[Data records]
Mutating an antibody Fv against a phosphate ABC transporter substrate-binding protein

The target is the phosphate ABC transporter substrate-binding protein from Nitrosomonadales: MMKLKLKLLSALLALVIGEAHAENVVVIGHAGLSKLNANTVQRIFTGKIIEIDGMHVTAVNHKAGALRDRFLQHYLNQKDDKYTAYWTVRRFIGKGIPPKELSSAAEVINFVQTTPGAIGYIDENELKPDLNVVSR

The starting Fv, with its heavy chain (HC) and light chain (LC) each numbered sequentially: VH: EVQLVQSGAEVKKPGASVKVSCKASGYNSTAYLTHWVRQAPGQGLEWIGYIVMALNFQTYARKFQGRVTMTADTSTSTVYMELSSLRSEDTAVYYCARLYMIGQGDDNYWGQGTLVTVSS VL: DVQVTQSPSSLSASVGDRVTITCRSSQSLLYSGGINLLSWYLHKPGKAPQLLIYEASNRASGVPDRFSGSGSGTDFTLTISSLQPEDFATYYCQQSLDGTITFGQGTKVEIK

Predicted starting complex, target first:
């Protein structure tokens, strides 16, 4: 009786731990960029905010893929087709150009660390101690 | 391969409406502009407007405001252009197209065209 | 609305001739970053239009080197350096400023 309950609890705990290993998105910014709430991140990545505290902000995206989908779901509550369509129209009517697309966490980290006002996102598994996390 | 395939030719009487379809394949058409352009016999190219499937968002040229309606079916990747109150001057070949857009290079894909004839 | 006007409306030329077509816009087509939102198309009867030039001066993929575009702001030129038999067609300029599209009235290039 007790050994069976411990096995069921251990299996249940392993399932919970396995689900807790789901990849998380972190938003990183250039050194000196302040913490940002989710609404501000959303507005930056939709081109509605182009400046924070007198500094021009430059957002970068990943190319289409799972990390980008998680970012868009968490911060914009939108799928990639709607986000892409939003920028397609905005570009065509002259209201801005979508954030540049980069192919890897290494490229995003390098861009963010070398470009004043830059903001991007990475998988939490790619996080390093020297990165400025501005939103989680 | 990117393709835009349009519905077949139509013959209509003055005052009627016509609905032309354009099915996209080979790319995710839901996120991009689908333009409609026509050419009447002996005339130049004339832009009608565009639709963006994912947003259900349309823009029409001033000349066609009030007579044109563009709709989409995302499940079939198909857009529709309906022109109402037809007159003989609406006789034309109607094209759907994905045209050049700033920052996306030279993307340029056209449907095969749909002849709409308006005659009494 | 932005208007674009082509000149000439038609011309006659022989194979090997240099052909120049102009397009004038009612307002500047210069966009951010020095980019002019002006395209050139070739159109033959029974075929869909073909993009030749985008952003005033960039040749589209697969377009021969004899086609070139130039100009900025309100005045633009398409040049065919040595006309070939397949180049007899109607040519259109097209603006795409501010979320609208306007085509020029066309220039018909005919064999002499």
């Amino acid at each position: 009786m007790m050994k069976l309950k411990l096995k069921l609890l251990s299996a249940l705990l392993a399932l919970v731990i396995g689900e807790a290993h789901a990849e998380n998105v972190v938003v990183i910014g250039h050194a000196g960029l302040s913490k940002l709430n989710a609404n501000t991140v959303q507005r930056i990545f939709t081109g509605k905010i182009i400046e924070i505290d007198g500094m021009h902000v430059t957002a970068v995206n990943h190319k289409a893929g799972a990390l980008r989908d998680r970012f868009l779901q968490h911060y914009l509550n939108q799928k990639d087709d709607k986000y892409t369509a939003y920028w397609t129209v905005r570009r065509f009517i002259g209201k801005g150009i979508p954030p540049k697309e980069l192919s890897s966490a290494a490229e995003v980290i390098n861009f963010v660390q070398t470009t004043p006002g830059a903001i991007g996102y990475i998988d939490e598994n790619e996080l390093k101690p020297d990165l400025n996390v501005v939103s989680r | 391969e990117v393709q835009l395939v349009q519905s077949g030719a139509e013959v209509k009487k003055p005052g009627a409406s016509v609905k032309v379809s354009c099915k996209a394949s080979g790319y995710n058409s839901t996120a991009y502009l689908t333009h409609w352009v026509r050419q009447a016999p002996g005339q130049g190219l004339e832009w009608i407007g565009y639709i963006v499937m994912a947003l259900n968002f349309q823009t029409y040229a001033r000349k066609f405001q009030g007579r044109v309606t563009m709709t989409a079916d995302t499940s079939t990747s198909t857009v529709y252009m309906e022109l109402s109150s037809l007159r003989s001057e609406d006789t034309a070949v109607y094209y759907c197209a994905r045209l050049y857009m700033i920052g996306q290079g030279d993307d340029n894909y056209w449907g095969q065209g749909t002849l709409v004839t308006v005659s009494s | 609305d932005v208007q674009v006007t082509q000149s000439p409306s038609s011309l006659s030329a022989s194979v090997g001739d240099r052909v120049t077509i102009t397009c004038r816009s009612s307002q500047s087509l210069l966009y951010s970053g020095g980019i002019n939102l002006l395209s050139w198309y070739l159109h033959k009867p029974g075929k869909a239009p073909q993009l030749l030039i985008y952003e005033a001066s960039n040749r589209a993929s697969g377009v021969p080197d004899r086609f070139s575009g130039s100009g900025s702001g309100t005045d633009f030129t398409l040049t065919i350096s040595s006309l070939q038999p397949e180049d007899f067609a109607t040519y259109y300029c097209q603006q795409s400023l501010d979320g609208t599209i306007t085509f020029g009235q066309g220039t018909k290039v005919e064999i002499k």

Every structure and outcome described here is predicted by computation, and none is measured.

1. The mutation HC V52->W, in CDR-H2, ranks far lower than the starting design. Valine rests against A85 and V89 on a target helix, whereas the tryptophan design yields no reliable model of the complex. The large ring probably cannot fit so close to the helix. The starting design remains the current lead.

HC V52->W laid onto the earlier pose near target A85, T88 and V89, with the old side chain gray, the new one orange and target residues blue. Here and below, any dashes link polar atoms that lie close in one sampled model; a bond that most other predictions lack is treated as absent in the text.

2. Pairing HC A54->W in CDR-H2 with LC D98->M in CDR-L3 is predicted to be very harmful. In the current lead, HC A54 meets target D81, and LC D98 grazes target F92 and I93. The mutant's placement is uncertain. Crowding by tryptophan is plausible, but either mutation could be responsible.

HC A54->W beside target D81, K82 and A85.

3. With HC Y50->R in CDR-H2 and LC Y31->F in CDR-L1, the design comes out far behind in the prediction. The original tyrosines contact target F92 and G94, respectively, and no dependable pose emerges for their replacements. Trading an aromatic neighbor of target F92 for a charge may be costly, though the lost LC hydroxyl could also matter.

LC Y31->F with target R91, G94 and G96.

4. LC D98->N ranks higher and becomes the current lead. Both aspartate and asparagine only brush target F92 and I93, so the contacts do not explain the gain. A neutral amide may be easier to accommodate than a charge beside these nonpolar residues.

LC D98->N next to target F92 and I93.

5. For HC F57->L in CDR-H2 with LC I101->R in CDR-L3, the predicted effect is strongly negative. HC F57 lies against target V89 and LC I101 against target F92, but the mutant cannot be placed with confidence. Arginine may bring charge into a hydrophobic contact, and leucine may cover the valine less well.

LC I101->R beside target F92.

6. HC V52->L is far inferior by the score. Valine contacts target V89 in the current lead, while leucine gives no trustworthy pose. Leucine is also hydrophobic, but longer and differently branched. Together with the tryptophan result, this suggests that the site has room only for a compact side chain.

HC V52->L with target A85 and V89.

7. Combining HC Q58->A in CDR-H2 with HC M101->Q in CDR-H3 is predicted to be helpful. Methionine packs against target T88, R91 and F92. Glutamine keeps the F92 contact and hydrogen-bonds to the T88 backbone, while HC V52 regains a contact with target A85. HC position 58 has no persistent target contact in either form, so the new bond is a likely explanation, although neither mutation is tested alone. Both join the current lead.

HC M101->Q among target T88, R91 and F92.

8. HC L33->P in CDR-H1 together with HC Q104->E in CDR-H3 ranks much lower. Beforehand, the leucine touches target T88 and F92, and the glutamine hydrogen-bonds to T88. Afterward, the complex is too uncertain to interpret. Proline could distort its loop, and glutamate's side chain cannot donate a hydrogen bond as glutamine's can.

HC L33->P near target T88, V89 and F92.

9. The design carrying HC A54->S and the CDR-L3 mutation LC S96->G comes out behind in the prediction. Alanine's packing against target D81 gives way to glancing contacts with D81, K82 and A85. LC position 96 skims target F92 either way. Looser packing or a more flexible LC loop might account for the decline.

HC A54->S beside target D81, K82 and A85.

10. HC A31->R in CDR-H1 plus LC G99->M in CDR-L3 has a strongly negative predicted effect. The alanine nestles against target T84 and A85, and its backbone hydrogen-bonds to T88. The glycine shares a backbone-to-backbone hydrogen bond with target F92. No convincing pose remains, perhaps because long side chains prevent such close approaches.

Directions
A word-for-word copy of the lines above from the one with "6. HC V52->L" through the one with "HC L33->P near target T88, V89 and F92.", inclusive, is the only output wanted.

Exercise answer
6. HC V52->L is far inferior by the score. Valine contacts target V89 in the current lead, while leucine gives no trustworthy pose. Leucine is also hydrophobic, but longer and differently branched. Together with the tryptophan result, this suggests that the site has room only for a compact side chain.

HC V52->L with target A85 and V89.

7. Combining HC Q58->A in CDR-H2 with HC M101->Q in CDR-H3 is predicted to be helpful. Methionine packs against target T88, R91 and F92. Glutamine keeps the F92 contact and hydrogen-bonds to the T88 backbone, while HC V52 regains a contact with target A85. HC position 58 has no persistent target contact in either form, so the new bond is a likely explanation, although neither mutation is tested alone. Both join the current lead.

HC M101->Q among target T88, R91 and F92.

8. HC L33->P in CDR-H1 together with HC Q104->E in CDR-H3 ranks much lower. Beforehand, the leucine touches target T88 and F92, and the glutamine hydrogen-bonds to T88. Afterward, the complex is too uncertain to interpret. Proline could distort its loop, and glutamate's side chain cannot donate a hydrogen bond as glutamine's can.

HC L33->P near target T88, V89 and F92.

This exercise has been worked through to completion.